On Arvind Kejriwal going after corruption

Arvind Kejriwal has been in the news recently. First DLF and Robert Vadra, then Salman Khurshid and Nitin Gadkari. Just today was the latest:

“It appears that Mukesh Ambani and not the PM runs the country,” Mr Kejriwal said, wearing his trademark cap inscribed with main aam admi hoon (I am the common man). “The PM’s heart beats for Reliance and not the people of India,” he declared.

This is what Mulayam Singh Yadav said recently about Kejriwal:

“Let him enter politics and fight elections. He will understand how things work. There is no need to give him so much of attention. He has not left out anyone and believes that everyone is corrupt. Let him continue to do what he does, he will soon exhaust himself.”

On the one hand, this is the quiet confidence of an experienced man. Let the new guy be here for a bit; he won’t stay honest for long. He’ll toe everyone else’s line soon enough.

On the other, I can’t but read this as a veiled threat—Toe the line, mister, or your new-fangled political party won’t find the oxygen it needs to survive.

For India and its anti-corruption campaign, the hope is that Yadav is wrong; that Kejriwal won’t change his ways. But what happens when every corrupt politician in India gets tired of his antics and decides to band together and come after him?

The fact that these guys have all been defending themselves says one thing, though—Kejriwal doesn’t have many skeletons in his closet. Good on you, sir.

I just hope he takes care of himself in the shark infested waters he’s waded into.

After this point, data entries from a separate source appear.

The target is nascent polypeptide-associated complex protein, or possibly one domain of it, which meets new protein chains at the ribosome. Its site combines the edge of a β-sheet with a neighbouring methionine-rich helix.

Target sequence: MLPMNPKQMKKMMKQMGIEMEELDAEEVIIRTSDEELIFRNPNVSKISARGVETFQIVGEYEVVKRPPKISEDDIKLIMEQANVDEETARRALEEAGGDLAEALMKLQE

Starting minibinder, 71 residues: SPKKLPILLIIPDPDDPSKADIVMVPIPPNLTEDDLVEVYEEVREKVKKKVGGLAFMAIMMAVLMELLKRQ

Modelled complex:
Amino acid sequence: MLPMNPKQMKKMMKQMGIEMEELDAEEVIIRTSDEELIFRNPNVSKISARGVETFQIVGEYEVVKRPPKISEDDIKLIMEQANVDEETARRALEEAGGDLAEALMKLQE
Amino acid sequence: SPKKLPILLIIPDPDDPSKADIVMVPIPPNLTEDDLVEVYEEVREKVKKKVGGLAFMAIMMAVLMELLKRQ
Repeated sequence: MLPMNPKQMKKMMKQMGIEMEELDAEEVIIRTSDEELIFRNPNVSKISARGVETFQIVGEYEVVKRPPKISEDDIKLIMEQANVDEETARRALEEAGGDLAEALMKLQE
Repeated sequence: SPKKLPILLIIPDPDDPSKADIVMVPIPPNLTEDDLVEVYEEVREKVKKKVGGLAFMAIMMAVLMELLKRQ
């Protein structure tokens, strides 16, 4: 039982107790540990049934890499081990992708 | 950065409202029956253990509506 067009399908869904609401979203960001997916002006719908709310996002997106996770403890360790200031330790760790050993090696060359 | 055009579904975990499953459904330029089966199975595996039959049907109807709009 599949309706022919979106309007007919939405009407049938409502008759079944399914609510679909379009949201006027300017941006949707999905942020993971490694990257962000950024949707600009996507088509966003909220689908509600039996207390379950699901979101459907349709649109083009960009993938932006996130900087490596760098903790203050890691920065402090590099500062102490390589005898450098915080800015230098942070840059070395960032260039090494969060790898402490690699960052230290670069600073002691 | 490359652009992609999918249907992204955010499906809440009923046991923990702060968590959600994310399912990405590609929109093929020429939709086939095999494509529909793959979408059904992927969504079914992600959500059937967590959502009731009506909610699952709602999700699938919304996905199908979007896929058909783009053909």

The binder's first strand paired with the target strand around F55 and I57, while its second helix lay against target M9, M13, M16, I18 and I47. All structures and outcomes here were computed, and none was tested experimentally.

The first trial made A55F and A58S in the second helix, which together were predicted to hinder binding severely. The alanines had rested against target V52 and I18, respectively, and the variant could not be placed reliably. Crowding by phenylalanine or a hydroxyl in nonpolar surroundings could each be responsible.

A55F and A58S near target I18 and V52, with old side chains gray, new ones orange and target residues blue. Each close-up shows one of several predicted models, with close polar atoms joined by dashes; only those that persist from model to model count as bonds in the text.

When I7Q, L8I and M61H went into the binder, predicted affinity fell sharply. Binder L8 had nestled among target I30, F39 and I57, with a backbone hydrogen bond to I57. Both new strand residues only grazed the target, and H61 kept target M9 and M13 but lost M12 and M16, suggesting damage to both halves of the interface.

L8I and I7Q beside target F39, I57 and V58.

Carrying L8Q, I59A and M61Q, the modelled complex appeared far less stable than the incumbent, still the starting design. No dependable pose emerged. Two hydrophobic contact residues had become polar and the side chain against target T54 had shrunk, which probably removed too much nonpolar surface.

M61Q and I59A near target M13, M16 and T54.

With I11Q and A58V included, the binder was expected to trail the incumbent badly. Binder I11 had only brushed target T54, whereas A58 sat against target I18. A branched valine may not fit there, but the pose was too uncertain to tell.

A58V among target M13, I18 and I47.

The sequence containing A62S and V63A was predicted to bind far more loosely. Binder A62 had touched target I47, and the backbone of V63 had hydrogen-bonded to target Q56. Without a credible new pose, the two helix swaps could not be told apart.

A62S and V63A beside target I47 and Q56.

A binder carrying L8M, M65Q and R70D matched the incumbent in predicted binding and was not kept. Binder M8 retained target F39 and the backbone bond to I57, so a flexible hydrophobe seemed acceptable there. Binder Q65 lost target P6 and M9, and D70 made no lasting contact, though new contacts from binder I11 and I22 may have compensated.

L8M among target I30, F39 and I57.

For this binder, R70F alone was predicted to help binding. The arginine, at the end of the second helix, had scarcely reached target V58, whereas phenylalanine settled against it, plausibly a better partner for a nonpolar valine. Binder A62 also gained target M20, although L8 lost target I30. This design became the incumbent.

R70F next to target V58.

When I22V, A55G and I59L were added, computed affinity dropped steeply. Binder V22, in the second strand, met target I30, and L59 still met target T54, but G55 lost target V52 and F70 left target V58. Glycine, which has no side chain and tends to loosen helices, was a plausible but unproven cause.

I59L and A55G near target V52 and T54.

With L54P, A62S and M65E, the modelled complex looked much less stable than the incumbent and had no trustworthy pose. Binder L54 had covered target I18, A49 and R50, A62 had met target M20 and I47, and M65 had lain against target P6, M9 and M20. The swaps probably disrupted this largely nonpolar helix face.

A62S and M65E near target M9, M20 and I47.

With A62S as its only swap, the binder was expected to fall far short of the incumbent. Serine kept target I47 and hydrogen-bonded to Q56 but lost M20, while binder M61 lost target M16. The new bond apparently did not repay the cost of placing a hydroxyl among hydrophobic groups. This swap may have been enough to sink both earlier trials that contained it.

‘The CAG is at it again’: More corruption reports

After the explosive unraveling of the recent 2G spectrum scandal, the Comptroller & Auditor General (CAG) has published another report, this time on coal mining.

The numbers are staggering to say the least:

[…] the government has extended “undue benefits”, totalling a mind-boggling Rs 10.67 lakh crore, to commercial entities by giving them 155 coal acreages without auction between 2004 and 2009. The beneficiaries include some 100 private companies, as well as some public sector units, in industries such as power, steel and cement.

Rs. 10 lakh crore. Incredible.

Companies that find themselves mentioned in the report include Jindal Steel, Tata Steel, NTPC, Arcelor Mittal India and the Aditya Birla group. Big names, all of them.

But Jindal Steel and Power Ltd promoter Naveen Jindal responded, saying: “It is all project specific. Often you find (state-run) companies unable to start work. I am proud to say that JSPL has started two of our blocks and is contributing towards creating wealth for the country. For all these 155 blocks, Coal India did not have any mining plans as it found them unattractive… CAG may have its view but whether it is JSPL or any other private company, they are all Indian entities and are creating wealth for the country.”

Certainly, sir—it is a matter of pride that you are able to create wealth for the country, and are strengthening the economy. But considering that you are perfectly healthy, profit making companies, it’s certainly criminal of you to transfer to your private coffers some money that rightfully belongs to the exchequer—yes, you’re not the only party at fault, but you’re culpable too!

Rs. 10 lakh crore. That’s approximately $200 billion (if I counted the zeros right—there are way too many zeros in that figure).

I wonder how many other such ‘schemes’ are hidden in the woodwork. CAG—please keep digging!